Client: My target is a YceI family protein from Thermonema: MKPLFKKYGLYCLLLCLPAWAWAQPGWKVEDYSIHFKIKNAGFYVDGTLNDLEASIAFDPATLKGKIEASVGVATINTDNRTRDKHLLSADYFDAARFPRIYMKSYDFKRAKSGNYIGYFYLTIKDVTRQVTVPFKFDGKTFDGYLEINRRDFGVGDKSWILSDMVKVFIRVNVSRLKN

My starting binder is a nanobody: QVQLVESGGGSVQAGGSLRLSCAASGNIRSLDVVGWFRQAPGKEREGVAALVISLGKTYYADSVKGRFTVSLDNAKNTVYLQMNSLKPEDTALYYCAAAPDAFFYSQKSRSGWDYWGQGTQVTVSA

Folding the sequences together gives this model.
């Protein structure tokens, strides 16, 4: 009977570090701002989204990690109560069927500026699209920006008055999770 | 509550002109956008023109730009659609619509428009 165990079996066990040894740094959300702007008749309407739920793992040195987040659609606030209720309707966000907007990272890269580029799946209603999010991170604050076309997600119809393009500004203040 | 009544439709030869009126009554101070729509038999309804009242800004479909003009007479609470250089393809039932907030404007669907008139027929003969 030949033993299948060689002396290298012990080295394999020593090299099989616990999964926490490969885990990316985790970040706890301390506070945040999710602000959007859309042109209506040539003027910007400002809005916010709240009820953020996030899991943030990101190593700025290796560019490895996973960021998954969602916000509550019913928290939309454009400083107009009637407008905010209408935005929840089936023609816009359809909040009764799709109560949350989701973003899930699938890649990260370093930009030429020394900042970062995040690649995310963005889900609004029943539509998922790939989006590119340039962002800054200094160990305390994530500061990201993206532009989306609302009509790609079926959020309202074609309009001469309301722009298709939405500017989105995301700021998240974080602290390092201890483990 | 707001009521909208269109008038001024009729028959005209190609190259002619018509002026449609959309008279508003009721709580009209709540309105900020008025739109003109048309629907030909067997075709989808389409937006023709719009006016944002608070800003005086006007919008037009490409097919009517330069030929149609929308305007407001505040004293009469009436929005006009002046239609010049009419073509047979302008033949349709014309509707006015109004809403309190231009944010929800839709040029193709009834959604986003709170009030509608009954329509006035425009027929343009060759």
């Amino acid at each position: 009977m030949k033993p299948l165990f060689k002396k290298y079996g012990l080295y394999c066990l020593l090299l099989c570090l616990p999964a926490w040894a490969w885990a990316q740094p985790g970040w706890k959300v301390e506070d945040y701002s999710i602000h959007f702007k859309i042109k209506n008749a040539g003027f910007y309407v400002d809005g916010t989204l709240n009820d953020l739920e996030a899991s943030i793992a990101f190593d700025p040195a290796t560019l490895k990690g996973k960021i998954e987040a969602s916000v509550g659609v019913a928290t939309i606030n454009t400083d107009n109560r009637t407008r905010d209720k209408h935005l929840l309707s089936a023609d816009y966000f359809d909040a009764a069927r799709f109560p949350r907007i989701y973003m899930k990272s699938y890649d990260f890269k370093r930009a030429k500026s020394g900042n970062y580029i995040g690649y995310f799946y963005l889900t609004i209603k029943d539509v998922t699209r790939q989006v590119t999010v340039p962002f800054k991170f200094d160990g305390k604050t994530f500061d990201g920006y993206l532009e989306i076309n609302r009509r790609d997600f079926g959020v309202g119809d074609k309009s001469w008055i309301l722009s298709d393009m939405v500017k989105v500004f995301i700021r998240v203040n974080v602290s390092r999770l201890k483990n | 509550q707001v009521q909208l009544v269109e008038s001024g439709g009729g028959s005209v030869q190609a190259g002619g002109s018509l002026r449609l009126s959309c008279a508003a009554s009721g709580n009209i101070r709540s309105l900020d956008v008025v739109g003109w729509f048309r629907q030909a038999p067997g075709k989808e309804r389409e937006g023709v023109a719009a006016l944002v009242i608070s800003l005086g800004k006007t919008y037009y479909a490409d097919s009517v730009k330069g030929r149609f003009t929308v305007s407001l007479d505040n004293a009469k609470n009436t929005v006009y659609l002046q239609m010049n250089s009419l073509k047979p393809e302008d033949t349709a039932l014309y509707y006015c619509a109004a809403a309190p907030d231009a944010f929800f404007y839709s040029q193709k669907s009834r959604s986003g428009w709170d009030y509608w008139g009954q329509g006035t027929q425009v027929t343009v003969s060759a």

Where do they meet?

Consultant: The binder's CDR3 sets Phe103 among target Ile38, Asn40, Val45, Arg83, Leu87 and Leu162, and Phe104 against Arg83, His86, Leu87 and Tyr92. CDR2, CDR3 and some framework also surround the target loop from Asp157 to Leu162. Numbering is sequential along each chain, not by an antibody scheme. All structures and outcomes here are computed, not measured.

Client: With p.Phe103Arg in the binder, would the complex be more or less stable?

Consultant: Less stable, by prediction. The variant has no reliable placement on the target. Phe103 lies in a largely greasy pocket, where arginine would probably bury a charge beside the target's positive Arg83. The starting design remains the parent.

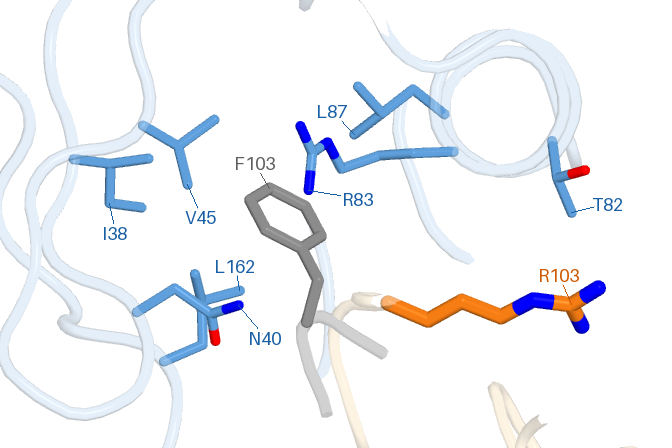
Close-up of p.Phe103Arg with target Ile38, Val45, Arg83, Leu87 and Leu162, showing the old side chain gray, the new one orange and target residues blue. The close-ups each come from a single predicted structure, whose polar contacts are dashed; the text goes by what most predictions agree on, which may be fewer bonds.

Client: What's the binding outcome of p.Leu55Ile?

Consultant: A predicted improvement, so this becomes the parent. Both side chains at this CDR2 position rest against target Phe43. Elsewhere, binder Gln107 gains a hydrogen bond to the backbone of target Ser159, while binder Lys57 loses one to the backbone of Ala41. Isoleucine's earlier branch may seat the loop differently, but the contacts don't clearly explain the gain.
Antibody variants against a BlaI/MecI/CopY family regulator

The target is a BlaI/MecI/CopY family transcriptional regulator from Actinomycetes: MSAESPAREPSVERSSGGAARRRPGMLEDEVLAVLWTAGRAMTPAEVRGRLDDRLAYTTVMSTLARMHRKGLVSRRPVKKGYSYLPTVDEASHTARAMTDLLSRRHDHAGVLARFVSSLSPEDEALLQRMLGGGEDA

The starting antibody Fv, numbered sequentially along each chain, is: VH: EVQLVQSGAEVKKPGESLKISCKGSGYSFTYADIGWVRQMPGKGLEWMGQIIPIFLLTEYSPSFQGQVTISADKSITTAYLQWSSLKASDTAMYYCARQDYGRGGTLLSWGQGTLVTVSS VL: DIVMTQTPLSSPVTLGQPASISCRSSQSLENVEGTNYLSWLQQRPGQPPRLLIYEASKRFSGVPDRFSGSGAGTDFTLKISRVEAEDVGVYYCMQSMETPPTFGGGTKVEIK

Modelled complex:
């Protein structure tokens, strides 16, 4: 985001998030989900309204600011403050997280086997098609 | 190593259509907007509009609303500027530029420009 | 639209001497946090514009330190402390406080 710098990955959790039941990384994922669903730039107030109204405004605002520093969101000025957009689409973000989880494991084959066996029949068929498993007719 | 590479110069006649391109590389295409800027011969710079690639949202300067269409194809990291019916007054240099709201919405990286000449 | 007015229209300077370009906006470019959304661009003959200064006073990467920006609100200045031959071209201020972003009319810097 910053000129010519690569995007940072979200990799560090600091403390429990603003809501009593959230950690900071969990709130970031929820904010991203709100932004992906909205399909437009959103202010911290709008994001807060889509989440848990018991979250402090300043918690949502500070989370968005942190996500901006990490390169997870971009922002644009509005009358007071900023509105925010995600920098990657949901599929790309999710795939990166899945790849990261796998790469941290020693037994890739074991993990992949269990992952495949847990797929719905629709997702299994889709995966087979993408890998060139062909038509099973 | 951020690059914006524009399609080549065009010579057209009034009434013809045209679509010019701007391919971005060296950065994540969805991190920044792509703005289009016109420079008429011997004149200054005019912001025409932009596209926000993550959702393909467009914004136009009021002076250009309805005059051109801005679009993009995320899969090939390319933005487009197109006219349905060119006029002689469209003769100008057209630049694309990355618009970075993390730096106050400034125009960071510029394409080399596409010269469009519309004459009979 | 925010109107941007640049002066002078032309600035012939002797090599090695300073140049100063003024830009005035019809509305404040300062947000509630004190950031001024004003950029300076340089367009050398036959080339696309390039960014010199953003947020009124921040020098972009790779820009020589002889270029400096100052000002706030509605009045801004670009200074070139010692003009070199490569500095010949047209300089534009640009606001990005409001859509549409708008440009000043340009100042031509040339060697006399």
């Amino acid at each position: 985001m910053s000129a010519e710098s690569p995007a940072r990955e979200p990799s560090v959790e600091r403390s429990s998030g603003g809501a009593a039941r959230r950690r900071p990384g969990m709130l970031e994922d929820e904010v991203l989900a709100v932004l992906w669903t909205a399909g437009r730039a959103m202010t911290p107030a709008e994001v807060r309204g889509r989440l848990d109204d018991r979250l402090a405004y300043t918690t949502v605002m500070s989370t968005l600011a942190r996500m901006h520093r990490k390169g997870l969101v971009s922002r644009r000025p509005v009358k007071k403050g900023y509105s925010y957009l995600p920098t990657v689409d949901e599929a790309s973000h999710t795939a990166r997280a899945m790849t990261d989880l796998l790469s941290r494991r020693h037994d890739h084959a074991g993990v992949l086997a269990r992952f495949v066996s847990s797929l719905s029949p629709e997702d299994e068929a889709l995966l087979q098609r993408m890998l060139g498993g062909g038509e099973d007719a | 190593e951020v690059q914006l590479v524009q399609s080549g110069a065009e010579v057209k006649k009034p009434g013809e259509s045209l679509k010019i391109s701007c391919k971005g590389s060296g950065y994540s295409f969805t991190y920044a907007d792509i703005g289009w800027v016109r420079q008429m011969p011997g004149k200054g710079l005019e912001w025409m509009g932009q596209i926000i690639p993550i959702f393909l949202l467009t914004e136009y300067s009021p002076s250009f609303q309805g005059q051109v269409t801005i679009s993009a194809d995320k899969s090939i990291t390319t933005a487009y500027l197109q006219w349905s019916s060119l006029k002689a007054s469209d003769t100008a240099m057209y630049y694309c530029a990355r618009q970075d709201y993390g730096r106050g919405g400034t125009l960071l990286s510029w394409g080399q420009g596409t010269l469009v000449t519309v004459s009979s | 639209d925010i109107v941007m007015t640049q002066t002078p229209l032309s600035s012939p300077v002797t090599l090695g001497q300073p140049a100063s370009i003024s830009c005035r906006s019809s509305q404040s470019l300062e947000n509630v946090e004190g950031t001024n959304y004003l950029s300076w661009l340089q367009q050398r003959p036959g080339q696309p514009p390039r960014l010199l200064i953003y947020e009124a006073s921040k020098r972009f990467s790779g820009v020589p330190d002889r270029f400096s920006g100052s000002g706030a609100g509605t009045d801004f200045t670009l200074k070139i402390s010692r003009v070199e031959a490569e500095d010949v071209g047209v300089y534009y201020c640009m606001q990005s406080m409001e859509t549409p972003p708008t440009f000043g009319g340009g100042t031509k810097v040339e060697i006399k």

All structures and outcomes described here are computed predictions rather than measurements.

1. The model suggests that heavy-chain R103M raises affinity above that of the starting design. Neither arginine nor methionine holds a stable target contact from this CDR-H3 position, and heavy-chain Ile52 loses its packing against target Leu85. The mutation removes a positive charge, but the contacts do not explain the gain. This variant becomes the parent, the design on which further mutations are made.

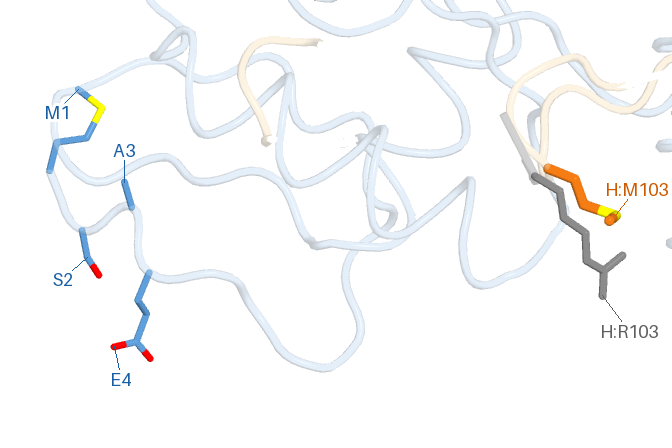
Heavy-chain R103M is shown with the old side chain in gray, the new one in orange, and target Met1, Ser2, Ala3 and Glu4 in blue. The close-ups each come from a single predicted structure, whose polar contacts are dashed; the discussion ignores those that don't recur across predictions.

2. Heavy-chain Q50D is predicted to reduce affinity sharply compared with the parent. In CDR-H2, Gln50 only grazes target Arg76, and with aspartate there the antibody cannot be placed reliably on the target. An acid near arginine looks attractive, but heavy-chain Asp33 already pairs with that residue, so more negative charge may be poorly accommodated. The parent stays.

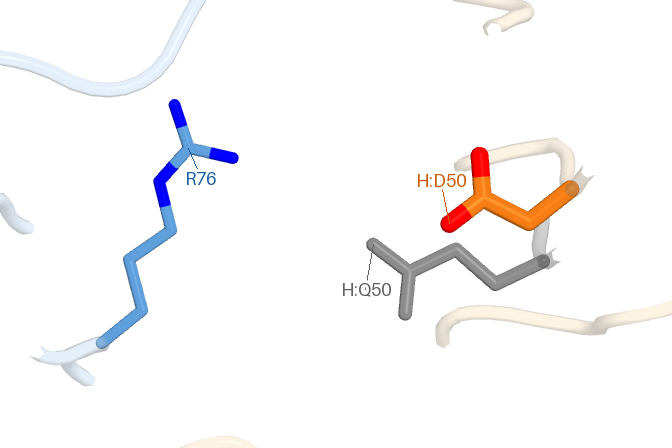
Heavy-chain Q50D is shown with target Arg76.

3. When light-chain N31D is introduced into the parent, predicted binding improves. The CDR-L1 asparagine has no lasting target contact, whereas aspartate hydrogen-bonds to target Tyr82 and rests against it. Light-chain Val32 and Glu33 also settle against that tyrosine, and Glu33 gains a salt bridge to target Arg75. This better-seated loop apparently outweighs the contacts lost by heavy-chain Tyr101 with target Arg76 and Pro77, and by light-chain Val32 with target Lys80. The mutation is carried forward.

:::

Work instructions: Write out again exactly the lines above from the one with "All structures and outcomes described" through the one with "Heavy-chain Q50D is shown with target Arg76.", adding no other lines and no pictures.

Answer space:
All structures and outcomes described here are computed predictions rather than measurements.

1. The model suggests that heavy-chain R103M raises affinity above that of the starting design. Neither arginine nor methionine holds a stable target contact from this CDR-H3 position, and heavy-chain Ile52 loses its packing against target Leu85. The mutation removes a positive charge, but the contacts do not explain the gain. This variant becomes the parent, the design on which further mutations are made.

Heavy-chain R103M is shown with the old side chain in gray, the new one in orange, and target Met1, Ser2, Ala3 and Glu4 in blue. The close-ups each come from a single predicted structure, whose polar contacts are dashed; the discussion ignores those that don't recur across predictions.

2. Heavy-chain Q50D is predicted to reduce affinity sharply compared with the parent. In CDR-H2, Gln50 only grazes target Arg76, and with aspartate there the antibody cannot be placed reliably on the target. An acid near arginine looks attractive, but heavy-chain Asp33 already pairs with that residue, so more negative charge may be poorly accommodated. The parent stays.

Heavy-chain Q50D is shown with target Arg76.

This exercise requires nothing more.